Someone has just moved into a first proper home, stares at a bare living room, and has no idea where to begin with colour, fabric or how a curtain is supposed to hang. That exact moment is what Interiordezine seems built for. Run by Lee and Chris Brown for more than two decades, the site treats decorating as a skill that can be taught step by step, not a talent you either have or you don't. The first thing on offer is a free ten-lesson interior decorating ecourse that arrives by email, one lesson at a time, which suits a beginner who would rather learn at a slow pace than wade through a thick book.
Alongside that sits a second free course devoted entirely to curtains and drapery. It runs through styles, fabrics, colour choices, decorative rods and tracks, and the small accessories that decide whether a window looks finished or improvised. Window treatments confuse a lot of people, so giving them their own structured course is a sensible call. The depth here is the selling point. Plenty of decorating sites scatter a few blog posts and call it guidance; Interiordezine sequences the material into lessons with a beginning and an end.
For readers who want more than the free material, a separate area at courses.interiordezine.com holds paid or extended online courses.

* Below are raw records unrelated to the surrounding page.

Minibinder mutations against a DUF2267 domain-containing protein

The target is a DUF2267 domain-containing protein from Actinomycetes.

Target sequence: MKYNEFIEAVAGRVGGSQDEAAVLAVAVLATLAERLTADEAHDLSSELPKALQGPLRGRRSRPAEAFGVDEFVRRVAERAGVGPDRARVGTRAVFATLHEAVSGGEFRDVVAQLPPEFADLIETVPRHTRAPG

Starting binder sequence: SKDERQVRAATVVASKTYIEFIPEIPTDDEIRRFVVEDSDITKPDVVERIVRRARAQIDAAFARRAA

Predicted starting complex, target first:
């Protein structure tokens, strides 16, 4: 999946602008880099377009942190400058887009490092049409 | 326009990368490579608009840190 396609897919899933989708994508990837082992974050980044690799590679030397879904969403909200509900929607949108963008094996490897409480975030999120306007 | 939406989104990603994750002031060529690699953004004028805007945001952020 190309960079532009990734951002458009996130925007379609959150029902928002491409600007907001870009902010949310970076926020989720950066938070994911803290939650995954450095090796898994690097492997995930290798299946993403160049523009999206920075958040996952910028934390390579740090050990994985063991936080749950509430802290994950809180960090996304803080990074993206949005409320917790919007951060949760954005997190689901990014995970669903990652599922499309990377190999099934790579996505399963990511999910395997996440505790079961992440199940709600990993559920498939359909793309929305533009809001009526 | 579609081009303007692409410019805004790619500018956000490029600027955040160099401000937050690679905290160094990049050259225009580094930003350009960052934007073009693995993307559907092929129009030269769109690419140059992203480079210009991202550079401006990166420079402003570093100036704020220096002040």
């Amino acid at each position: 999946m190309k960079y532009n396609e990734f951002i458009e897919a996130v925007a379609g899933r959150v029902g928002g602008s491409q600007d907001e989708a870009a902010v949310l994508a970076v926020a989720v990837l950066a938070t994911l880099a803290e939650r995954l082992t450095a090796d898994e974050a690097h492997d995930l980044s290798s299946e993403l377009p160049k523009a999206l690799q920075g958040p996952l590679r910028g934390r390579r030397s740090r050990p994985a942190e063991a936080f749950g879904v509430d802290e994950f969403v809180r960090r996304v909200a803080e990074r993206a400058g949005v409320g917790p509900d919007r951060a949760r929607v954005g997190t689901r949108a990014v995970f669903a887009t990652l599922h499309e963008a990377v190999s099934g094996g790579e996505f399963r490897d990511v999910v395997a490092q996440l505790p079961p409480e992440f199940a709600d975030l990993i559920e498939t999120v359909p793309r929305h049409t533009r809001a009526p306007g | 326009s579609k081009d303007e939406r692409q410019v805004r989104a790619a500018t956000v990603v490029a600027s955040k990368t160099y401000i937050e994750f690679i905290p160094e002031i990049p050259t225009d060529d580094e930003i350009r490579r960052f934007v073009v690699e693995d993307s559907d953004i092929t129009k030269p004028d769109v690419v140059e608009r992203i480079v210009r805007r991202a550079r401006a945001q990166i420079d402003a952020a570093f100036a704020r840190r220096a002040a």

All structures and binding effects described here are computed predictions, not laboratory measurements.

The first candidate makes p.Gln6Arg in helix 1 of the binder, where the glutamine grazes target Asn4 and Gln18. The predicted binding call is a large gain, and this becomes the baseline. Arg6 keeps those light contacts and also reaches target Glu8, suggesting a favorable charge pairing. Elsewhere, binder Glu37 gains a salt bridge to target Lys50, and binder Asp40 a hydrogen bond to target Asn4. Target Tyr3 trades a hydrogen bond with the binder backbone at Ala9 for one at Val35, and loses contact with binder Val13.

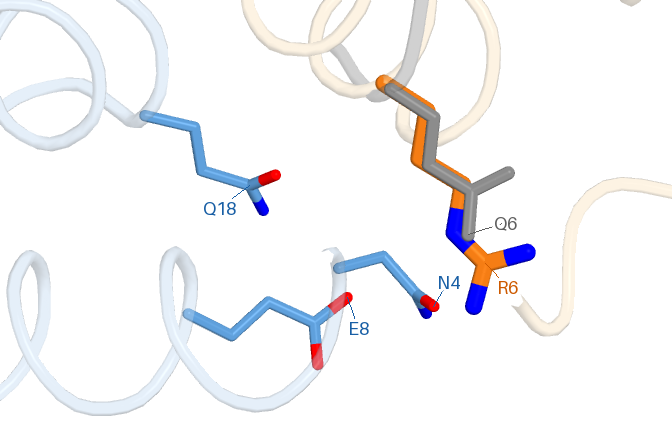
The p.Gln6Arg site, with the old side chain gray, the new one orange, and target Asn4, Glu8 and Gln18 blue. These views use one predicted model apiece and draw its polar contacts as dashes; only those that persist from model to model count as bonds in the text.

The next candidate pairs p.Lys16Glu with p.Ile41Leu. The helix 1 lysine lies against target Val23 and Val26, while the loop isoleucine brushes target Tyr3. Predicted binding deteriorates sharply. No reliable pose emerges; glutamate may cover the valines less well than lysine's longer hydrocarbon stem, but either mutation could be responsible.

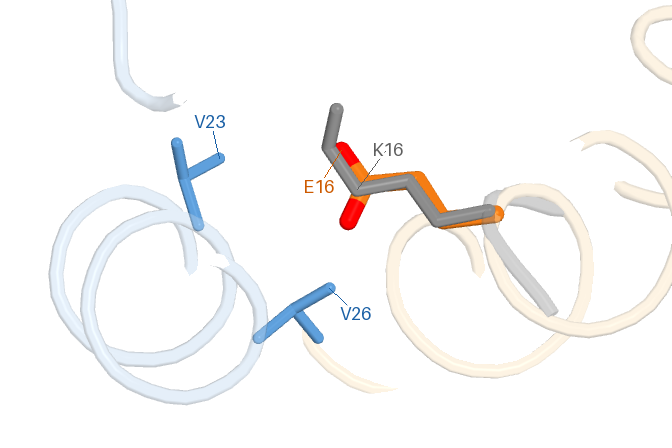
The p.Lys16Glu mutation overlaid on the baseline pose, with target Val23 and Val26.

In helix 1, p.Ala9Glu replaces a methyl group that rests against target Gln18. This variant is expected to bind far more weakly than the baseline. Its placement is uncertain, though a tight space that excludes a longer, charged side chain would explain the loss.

These go further into colour theory, curtains, furniture and lighting, which are the four areas where amateur decorating tends to fall apart. A third subdomain handles the individual lesson pages for the email courses, so the teaching content is spread across a few addresses but points back to the same instructors. There is also a Spanish-language version of the site covering the same ground, which is a genuinely useful touch for a topic where most free English material assumes you already read fluent design jargon.
Beyond the courses, Interiordezine publishes standalone articles and guides. The topics lean practical rather than aspirational: kitchen ergonomics, how to choose appliances, window treatments again, and even joinery. That mix is telling, because a site happy to write about ergonomics and joinery is more interested in how a room functions than in producing photogenic mood boards. A YouTube channel and a Twitter/X account carry extra tips and video, so the written lessons are not the only format on offer. Students who have finished the courses get their say on a dedicated testimonials page. Finding Interiordezine through a general business directory search is not straightforward either, since the name often gets confused with an unrelated furniture retailer called Interior Define.

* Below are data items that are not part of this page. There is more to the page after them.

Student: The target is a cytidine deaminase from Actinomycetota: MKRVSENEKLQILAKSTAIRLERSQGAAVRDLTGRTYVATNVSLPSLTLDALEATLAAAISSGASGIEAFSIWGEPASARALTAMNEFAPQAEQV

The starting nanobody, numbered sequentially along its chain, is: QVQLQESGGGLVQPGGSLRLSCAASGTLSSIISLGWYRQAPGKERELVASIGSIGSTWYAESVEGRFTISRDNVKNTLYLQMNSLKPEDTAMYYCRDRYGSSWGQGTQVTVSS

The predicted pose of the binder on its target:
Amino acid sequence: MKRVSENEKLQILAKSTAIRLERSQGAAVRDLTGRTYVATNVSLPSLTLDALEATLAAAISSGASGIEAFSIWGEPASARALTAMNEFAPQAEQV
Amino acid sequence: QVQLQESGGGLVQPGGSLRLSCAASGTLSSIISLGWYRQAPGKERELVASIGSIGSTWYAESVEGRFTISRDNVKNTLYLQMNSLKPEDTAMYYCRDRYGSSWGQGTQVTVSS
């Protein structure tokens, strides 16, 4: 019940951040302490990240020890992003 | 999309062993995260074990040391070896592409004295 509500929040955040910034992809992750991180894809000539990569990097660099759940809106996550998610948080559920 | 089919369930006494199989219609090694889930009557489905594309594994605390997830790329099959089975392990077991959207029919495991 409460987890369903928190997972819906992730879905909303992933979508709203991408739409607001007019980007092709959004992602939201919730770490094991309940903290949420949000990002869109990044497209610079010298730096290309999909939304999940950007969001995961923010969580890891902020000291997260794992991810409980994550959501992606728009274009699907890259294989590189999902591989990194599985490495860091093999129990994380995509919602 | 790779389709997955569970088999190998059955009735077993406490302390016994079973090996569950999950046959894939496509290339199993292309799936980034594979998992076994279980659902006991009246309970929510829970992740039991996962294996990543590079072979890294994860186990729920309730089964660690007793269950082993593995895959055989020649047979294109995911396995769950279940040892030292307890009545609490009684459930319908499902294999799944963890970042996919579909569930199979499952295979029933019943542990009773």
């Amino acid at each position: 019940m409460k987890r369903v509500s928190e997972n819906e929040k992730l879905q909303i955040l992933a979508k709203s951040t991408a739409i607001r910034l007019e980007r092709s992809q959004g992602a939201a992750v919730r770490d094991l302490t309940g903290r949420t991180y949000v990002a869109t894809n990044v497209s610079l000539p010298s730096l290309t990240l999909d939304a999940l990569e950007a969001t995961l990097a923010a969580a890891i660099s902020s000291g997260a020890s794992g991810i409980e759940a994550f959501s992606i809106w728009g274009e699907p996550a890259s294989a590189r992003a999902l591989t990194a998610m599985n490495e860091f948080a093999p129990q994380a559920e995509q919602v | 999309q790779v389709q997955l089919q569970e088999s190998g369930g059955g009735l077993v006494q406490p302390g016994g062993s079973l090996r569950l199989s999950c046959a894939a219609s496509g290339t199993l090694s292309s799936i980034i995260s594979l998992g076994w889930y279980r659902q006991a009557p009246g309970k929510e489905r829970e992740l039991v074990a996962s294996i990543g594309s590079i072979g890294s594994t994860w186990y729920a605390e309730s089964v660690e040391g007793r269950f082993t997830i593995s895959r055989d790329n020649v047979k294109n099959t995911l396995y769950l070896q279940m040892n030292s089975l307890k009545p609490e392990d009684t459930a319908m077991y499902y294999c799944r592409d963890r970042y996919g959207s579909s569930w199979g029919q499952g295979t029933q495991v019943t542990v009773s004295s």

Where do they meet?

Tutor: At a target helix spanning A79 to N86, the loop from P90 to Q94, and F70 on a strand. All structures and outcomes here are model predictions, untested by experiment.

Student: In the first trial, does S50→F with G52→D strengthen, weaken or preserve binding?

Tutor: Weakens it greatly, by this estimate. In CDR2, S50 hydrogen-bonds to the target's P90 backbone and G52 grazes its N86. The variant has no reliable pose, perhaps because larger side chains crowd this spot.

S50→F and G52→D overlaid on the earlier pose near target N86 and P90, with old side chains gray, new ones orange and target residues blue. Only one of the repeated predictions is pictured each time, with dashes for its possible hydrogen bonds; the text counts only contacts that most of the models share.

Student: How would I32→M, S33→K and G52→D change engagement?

Experience and outside reputation
The teaching side reads well. The reputation side is where Interiordezine gives a cautious reader pause, and it would be dishonest to gloss over it. A search for outside opinion turns up almost nothing. There are no notable third-party reviews, and the Facebook page sits at zero reviews, not yet rated. The name collision with Interior Define makes it harder still, because the small amount of online chatter is difficult to pin to the right company at all.
Reaching the team is the other soft spot. No phone number, no physical address, and no direct email address showed up in the material available, and a contact page did not surface in searches either. For a site selling paid courses, that gap is more consequential than it would be for a free blog. A buyer handing over money usually wants to know there is a real route back if something goes wrong. Registering for the free email courses is offered everywhere on the Interiordezine site while the way to actually reach a human stays out of view.
None of that erases the value of the free content, and it is worth keeping the two questions separate. The lessons can be judged on their own terms: they are structured, they cover the right fundamentals, and a beginner can start one without spending anything or sharing more than an email address. The free ecourses are a low-risk way to test whether the teaching style fits. The paid tier is where the missing contact details and the absent outside reviews become a practical problem, because that is the point where trust has to be backed by something more than years of operation.
What lands in Interiordezine's favour is consistency of purpose. Two named people have kept this going for over twenty-one years, the material is aimed squarely at the people who need it most, and nothing about it reads like a thrown-together affiliate trap. The Spanish edition and the spread across video, social and email suggest steady upkeep rather than a site left to gather dust. A homeowner who wants to learn the basics before hiring anyone, or before buying a single curtain, will get honest mileage from the free courses. The paid courses at Interiordezine are harder to recommend without reservation, because the lack of any verifiable reviews and the difficulty of finding a contact route leave a gap that a careful spender will notice. The free material is good enough that trying it first costs nothing, and that is the most honest place to start.